Segment Open
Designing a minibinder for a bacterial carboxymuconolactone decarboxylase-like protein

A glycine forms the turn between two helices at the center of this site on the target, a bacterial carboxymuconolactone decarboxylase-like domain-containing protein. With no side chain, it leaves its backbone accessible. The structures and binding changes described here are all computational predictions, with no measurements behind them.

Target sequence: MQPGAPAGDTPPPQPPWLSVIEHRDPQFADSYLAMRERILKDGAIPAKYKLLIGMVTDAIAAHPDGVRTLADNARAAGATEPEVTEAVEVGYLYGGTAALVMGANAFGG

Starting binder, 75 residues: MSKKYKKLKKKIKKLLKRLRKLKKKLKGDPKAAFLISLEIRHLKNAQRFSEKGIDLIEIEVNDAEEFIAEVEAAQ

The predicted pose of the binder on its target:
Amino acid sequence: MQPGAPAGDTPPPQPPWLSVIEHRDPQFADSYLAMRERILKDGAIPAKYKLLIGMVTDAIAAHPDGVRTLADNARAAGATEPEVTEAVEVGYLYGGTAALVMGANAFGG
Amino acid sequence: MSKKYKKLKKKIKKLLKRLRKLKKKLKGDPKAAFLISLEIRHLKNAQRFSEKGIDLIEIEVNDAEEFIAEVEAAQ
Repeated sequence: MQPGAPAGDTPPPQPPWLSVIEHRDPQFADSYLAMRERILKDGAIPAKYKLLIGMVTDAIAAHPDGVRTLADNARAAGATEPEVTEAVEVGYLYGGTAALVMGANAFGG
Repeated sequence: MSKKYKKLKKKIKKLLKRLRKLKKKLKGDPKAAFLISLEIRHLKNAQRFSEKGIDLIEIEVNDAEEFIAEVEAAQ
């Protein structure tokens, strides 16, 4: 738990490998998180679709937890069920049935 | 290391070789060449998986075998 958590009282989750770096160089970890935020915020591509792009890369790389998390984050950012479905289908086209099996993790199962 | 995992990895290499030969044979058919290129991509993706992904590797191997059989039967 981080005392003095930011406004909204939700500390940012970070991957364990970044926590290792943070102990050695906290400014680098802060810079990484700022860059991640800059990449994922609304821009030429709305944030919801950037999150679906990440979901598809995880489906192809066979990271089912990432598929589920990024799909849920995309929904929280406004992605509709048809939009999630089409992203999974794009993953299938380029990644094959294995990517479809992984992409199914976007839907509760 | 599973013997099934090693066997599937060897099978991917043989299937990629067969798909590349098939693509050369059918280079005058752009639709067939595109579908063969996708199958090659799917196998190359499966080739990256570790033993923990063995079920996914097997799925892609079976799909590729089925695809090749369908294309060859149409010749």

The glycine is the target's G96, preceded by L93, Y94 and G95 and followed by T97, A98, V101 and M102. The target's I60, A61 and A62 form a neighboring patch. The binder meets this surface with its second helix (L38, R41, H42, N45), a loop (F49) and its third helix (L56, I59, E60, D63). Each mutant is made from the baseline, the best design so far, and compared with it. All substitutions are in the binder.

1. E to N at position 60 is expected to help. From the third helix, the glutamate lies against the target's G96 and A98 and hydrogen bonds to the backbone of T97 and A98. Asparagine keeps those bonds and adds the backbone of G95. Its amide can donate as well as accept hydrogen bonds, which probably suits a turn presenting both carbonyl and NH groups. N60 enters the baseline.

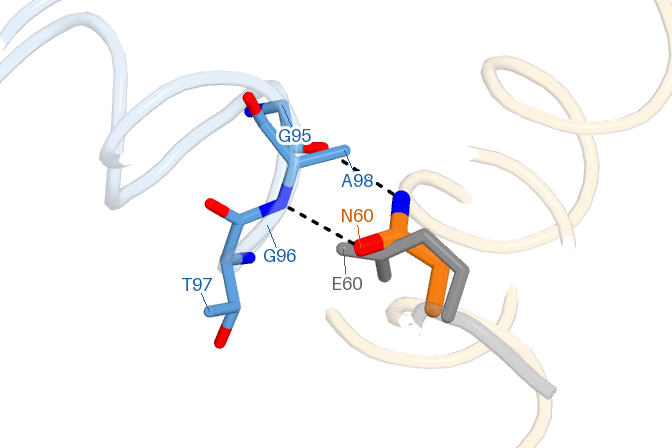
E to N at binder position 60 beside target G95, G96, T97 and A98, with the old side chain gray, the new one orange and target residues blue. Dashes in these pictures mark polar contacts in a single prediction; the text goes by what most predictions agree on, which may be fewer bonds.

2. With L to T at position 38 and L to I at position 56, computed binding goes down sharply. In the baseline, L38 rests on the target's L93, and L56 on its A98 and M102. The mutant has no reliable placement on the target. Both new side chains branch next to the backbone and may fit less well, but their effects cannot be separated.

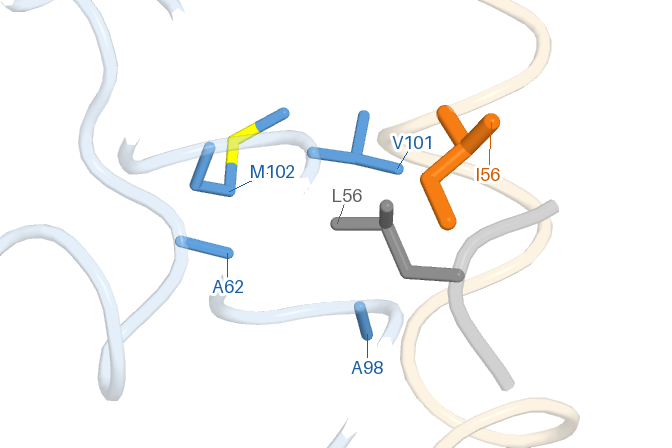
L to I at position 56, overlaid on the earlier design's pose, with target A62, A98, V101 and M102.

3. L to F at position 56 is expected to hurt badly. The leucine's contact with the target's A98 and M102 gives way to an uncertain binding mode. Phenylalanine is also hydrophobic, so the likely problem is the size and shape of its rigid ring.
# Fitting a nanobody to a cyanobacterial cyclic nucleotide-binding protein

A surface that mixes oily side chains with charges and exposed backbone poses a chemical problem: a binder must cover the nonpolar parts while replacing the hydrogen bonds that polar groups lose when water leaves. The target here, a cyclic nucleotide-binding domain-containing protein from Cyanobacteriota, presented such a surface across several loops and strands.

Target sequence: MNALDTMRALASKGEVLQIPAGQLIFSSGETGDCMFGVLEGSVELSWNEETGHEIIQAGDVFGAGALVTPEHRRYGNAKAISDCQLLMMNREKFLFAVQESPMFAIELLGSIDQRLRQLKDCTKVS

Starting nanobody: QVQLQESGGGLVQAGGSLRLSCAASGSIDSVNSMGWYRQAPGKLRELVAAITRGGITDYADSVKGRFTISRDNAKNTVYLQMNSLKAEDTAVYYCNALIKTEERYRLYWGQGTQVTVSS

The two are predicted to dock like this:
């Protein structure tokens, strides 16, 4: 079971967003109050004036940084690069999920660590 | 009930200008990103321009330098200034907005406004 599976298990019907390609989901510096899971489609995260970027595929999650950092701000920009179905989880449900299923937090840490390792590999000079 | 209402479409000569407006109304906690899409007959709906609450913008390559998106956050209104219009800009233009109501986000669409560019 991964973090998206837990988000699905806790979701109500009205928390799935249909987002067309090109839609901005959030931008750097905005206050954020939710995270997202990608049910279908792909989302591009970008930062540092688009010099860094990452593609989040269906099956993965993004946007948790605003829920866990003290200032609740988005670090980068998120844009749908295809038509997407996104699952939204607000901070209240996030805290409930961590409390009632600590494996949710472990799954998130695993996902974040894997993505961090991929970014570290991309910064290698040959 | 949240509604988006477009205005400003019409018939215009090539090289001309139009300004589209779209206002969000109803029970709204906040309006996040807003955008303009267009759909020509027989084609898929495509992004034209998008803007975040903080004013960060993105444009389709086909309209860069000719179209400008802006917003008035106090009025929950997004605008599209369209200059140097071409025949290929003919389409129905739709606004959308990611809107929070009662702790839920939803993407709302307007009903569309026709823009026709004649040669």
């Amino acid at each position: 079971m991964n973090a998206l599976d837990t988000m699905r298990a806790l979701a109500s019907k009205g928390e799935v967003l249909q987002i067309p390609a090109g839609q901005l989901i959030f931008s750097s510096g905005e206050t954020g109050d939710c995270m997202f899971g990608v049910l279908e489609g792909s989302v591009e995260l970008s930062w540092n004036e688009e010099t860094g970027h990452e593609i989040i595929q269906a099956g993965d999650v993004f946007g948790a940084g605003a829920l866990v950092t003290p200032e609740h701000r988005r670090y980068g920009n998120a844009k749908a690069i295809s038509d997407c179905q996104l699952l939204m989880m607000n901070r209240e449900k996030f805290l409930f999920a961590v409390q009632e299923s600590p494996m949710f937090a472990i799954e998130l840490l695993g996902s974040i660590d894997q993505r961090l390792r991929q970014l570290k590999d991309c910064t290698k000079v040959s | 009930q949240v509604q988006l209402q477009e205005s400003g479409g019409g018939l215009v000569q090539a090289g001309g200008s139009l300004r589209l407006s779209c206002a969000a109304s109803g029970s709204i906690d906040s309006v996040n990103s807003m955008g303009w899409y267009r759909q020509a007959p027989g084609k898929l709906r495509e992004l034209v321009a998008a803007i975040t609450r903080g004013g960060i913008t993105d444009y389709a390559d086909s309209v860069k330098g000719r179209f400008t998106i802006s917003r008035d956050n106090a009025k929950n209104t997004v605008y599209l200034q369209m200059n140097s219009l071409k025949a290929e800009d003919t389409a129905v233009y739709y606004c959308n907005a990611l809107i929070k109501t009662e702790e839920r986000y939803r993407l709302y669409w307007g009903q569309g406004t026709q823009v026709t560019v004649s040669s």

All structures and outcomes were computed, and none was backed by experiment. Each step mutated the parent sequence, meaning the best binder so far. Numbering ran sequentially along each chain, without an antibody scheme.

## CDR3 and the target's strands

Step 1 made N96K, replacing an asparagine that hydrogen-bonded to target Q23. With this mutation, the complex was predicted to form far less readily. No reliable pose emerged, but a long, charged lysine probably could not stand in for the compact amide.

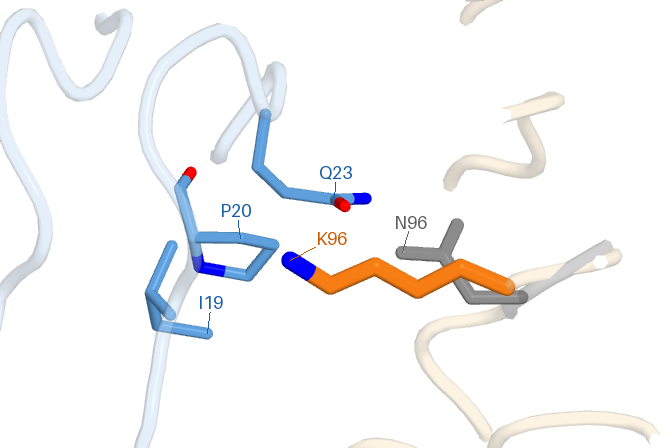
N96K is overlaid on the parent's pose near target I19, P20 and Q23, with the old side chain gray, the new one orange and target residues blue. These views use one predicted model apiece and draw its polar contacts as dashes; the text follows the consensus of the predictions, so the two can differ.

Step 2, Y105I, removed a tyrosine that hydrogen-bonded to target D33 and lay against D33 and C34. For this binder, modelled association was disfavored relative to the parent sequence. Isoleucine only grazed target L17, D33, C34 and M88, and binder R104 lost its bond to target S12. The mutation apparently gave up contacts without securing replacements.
Segment Closed
Task prompt: Above are records; count the lines among them that include the word "Repeated", and give only the number.

Task output: 2